### Problem to solve:
From the entries below, determine the number of lines that contain "family". Give that number by itself.

### Records for the exercise:
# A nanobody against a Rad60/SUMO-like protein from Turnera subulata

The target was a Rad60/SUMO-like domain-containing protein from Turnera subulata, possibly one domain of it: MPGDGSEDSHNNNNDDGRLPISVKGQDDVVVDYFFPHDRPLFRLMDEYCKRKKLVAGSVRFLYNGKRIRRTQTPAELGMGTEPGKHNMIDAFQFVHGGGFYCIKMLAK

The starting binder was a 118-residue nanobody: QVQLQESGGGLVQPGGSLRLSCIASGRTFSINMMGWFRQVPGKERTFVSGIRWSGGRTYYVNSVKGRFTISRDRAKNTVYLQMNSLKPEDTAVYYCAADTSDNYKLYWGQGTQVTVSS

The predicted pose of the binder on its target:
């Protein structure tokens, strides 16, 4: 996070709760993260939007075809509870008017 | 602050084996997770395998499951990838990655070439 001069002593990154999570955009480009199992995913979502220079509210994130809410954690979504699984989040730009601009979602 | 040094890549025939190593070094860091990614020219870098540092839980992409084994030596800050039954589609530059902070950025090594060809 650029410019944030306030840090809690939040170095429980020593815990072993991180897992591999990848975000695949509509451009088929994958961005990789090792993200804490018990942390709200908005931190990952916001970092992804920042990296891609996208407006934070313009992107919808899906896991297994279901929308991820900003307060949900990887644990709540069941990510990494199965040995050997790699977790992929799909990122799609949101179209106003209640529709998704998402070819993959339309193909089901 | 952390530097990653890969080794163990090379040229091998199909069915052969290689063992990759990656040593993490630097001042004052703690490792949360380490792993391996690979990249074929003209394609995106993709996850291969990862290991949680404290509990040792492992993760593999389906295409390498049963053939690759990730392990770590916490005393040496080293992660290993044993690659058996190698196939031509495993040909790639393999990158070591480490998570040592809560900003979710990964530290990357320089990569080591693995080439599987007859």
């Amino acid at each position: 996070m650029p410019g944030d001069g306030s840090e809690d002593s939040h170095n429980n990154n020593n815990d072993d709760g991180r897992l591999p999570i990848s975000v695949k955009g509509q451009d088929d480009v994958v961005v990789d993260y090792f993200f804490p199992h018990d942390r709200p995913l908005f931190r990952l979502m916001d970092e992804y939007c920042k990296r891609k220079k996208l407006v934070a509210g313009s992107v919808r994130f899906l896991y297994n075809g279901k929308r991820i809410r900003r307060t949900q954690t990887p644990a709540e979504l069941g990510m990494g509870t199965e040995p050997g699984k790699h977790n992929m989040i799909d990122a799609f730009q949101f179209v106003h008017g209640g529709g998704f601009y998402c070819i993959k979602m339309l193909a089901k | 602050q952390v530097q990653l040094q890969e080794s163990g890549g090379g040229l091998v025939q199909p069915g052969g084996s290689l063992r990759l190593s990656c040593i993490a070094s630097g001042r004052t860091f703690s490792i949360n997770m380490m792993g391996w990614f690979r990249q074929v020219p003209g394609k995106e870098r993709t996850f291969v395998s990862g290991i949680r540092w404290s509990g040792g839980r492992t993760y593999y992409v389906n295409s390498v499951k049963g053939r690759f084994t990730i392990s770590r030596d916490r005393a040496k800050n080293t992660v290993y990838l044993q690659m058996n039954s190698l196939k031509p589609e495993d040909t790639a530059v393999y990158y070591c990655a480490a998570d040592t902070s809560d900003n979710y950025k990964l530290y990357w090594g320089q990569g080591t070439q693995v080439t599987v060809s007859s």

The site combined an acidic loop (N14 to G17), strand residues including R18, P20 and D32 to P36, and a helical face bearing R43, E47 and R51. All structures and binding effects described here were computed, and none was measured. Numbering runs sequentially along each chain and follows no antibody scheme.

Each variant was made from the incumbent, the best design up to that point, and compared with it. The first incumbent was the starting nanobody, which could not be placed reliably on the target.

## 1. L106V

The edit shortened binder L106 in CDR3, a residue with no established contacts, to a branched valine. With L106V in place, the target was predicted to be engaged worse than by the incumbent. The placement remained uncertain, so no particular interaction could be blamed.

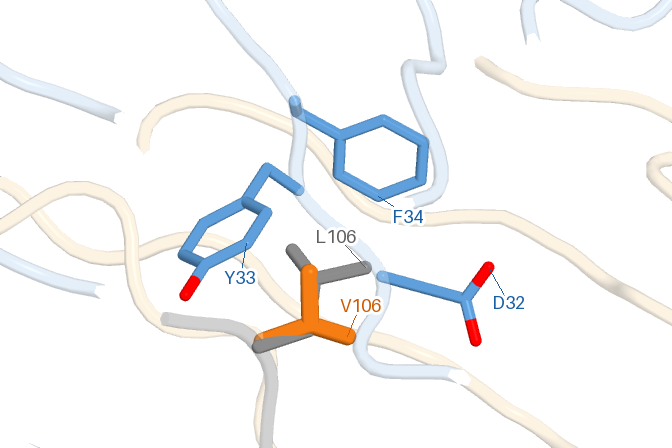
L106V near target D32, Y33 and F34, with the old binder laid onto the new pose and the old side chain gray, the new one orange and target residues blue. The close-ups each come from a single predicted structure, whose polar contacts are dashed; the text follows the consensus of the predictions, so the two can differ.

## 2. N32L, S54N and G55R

...

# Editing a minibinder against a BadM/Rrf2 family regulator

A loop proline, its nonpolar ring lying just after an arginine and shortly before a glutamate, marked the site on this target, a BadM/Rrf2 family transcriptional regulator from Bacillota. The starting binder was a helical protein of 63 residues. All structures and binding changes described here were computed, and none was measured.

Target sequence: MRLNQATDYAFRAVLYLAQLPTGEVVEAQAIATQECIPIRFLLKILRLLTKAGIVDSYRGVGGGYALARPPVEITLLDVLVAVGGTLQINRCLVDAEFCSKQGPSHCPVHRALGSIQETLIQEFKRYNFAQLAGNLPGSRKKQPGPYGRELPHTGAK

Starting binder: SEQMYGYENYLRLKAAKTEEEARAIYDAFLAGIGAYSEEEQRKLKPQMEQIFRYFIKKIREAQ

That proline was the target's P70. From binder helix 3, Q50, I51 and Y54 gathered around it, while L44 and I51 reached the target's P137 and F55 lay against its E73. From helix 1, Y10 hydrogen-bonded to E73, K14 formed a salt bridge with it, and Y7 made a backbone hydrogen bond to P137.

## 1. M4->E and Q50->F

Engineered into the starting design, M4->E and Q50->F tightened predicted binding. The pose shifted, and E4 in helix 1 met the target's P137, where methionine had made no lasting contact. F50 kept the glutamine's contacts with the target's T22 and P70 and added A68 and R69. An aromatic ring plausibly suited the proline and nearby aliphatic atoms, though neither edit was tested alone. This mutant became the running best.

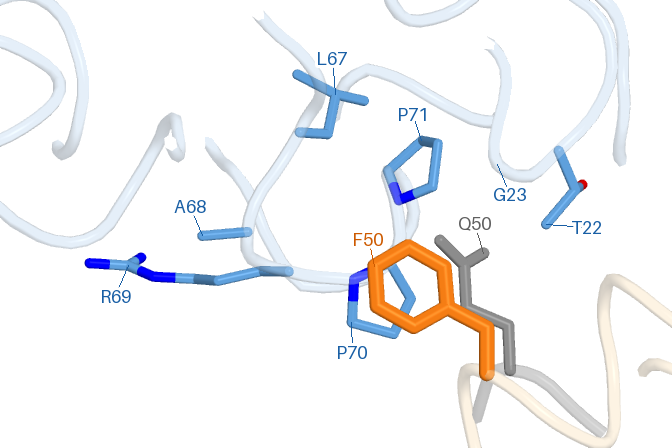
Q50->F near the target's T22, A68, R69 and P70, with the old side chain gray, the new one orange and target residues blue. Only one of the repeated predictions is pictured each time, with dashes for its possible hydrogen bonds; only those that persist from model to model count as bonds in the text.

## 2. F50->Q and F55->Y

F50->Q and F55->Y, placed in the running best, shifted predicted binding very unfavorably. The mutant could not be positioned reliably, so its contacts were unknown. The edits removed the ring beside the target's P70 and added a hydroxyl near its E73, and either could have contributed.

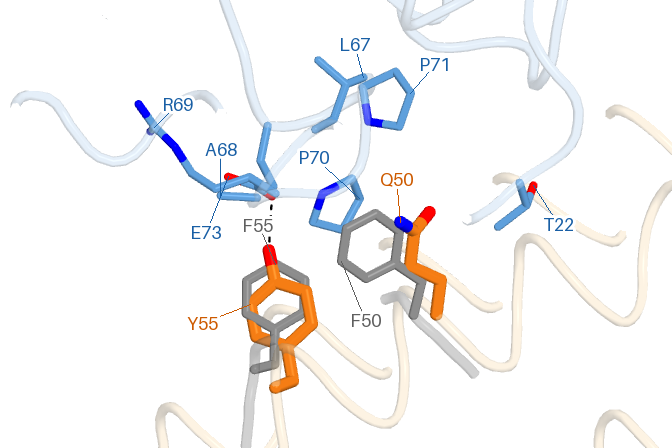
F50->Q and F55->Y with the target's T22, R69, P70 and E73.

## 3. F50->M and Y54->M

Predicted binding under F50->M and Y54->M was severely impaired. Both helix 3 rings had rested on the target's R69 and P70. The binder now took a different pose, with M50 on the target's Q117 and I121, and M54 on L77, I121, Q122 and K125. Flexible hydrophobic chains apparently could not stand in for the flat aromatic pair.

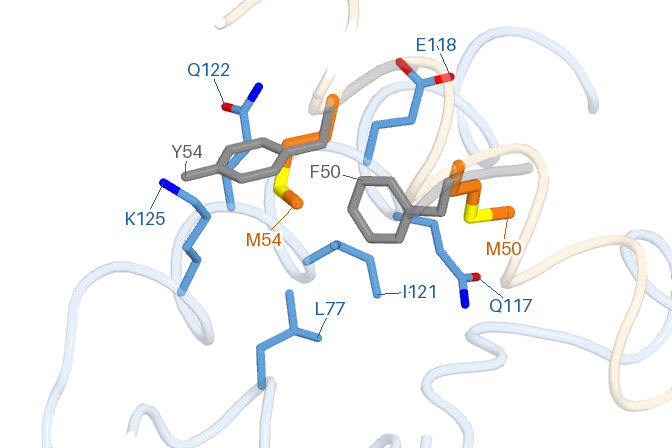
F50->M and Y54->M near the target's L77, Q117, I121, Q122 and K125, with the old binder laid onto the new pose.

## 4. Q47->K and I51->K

--

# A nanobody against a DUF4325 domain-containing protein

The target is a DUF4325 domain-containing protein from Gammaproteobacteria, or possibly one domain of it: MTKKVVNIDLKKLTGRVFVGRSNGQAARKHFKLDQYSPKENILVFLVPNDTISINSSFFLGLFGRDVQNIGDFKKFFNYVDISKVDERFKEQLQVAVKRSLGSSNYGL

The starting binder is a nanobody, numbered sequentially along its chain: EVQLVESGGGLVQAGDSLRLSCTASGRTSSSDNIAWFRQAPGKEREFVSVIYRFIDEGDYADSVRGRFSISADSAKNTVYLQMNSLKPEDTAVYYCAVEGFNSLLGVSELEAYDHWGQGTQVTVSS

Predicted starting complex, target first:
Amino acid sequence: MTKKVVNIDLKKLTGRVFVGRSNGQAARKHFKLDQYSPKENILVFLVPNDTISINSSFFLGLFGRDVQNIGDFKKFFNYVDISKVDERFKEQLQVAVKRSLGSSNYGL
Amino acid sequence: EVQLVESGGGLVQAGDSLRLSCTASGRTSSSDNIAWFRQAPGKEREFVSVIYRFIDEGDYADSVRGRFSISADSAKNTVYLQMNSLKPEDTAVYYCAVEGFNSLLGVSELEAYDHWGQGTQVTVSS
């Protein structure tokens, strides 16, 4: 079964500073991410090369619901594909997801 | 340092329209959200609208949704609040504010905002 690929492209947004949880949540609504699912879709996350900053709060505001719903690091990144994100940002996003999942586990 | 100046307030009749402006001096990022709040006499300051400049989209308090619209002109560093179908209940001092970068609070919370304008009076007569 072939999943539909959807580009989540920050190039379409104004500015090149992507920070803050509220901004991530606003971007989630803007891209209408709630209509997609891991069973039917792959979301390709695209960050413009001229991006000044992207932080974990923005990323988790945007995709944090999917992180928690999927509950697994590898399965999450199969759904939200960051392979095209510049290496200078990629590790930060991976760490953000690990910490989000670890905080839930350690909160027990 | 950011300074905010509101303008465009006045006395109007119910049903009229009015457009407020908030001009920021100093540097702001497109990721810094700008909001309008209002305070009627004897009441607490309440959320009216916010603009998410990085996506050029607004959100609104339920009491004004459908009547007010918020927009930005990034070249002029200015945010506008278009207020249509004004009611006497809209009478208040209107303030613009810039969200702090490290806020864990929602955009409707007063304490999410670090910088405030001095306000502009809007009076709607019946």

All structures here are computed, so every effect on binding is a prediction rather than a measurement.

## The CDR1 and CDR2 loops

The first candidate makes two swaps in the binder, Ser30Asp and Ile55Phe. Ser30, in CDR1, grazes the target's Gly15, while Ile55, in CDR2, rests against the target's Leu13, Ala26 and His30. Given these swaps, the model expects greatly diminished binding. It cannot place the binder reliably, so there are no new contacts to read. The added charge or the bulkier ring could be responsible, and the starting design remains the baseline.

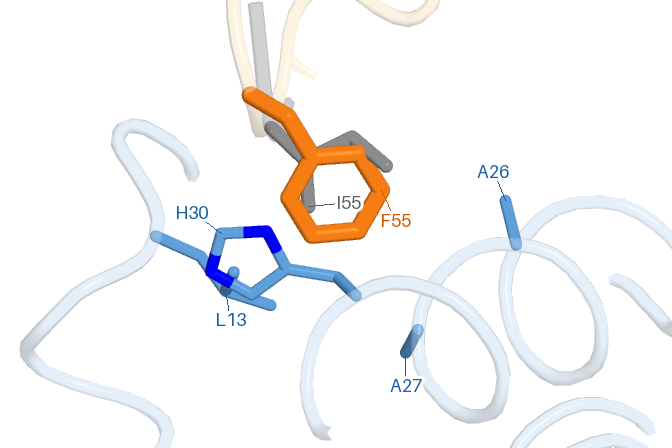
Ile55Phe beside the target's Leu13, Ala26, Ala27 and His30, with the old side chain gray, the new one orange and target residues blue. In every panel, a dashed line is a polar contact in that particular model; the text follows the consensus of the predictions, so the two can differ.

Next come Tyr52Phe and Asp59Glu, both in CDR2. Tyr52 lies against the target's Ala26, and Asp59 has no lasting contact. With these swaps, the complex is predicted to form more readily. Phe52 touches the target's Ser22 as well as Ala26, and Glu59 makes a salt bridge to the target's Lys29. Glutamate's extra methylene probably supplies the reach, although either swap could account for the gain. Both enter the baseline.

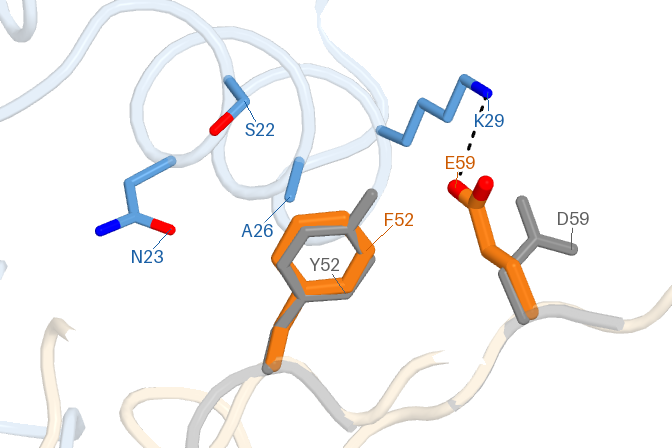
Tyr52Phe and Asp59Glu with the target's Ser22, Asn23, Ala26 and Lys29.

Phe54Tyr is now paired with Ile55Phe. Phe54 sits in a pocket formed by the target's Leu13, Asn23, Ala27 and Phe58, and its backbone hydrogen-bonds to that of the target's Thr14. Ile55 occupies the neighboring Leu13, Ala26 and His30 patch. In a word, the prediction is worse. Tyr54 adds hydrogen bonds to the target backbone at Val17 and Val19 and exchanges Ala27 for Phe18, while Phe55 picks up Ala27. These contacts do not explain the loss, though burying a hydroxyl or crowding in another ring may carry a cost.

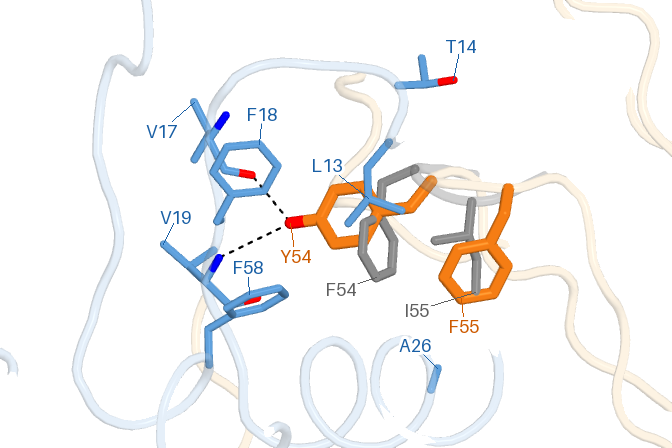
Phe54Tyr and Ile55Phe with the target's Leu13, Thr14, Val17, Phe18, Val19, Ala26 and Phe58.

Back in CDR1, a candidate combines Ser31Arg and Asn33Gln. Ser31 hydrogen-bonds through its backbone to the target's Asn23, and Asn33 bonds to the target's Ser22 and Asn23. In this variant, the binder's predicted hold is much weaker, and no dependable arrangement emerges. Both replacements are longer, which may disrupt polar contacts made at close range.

### Output of the task:
2